• **SOURCE INFORMATION**:

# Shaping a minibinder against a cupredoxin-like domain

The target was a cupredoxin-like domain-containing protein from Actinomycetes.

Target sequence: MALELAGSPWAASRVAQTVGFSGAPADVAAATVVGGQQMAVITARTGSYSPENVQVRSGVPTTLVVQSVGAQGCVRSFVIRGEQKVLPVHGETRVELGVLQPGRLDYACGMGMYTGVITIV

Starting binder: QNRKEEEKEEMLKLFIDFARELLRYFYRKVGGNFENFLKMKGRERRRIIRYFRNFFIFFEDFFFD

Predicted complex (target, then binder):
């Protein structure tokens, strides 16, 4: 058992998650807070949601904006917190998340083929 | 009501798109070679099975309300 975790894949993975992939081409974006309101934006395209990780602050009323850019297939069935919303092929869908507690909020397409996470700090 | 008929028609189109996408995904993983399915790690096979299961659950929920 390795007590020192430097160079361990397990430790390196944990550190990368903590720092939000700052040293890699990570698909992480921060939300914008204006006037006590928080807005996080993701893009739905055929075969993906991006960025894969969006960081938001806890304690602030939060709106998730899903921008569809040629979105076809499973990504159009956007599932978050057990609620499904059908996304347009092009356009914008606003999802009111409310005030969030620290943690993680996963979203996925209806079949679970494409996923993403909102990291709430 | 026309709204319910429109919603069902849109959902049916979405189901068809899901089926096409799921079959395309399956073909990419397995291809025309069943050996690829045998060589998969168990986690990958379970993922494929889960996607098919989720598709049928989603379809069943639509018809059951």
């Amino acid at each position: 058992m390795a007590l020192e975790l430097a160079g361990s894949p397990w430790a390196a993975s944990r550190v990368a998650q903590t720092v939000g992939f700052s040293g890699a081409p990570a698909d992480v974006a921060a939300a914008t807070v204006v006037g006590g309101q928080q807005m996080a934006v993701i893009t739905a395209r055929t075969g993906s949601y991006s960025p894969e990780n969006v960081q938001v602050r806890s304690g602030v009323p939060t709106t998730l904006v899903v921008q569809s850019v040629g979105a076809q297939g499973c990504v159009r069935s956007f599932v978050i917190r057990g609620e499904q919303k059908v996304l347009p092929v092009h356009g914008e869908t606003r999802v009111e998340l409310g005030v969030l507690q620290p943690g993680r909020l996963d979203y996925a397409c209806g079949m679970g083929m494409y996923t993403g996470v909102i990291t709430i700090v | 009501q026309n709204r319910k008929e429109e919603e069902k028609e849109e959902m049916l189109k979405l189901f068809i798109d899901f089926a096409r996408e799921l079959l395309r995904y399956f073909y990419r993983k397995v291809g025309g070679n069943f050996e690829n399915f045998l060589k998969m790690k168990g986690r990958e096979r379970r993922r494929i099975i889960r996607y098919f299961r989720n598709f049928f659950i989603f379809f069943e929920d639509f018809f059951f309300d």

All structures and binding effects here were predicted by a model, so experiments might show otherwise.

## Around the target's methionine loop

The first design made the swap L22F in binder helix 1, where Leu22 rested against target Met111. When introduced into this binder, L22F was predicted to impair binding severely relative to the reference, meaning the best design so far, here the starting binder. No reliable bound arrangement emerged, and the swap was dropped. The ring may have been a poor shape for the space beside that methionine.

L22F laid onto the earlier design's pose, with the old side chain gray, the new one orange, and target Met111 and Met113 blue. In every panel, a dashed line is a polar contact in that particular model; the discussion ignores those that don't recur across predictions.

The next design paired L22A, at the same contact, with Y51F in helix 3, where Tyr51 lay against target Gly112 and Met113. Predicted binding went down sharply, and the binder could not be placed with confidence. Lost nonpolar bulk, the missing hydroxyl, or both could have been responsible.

• **EXERCISE AIM**: The lines from the start of the entries above through the line containing "Predicted complex (target, then" are the ones to return, please; copy them exactly and include both ends.

• **EXERCISE RESPONSE**:
# Shaping a minibinder against a cupredoxin-like domain

The target was a cupredoxin-like domain-containing protein from Actinomycetes.

Target sequence: MALELAGSPWAASRVAQTVGFSGAPADVAAATVVGGQQMAVITARTGSYSPENVQVRSGVPTTLVVQSVGAQGCVRSFVIRGEQKVLPVHGETRVELGVLQPGRLDYACGMGMYTGVITIV

Starting binder: QNRKEEEKEEMLKLFIDFARELLRYFYRKVGGNFENFLKMKGRERRRIIRYFRNFFIFFEDFFFD

Predicted complex (target, then binder):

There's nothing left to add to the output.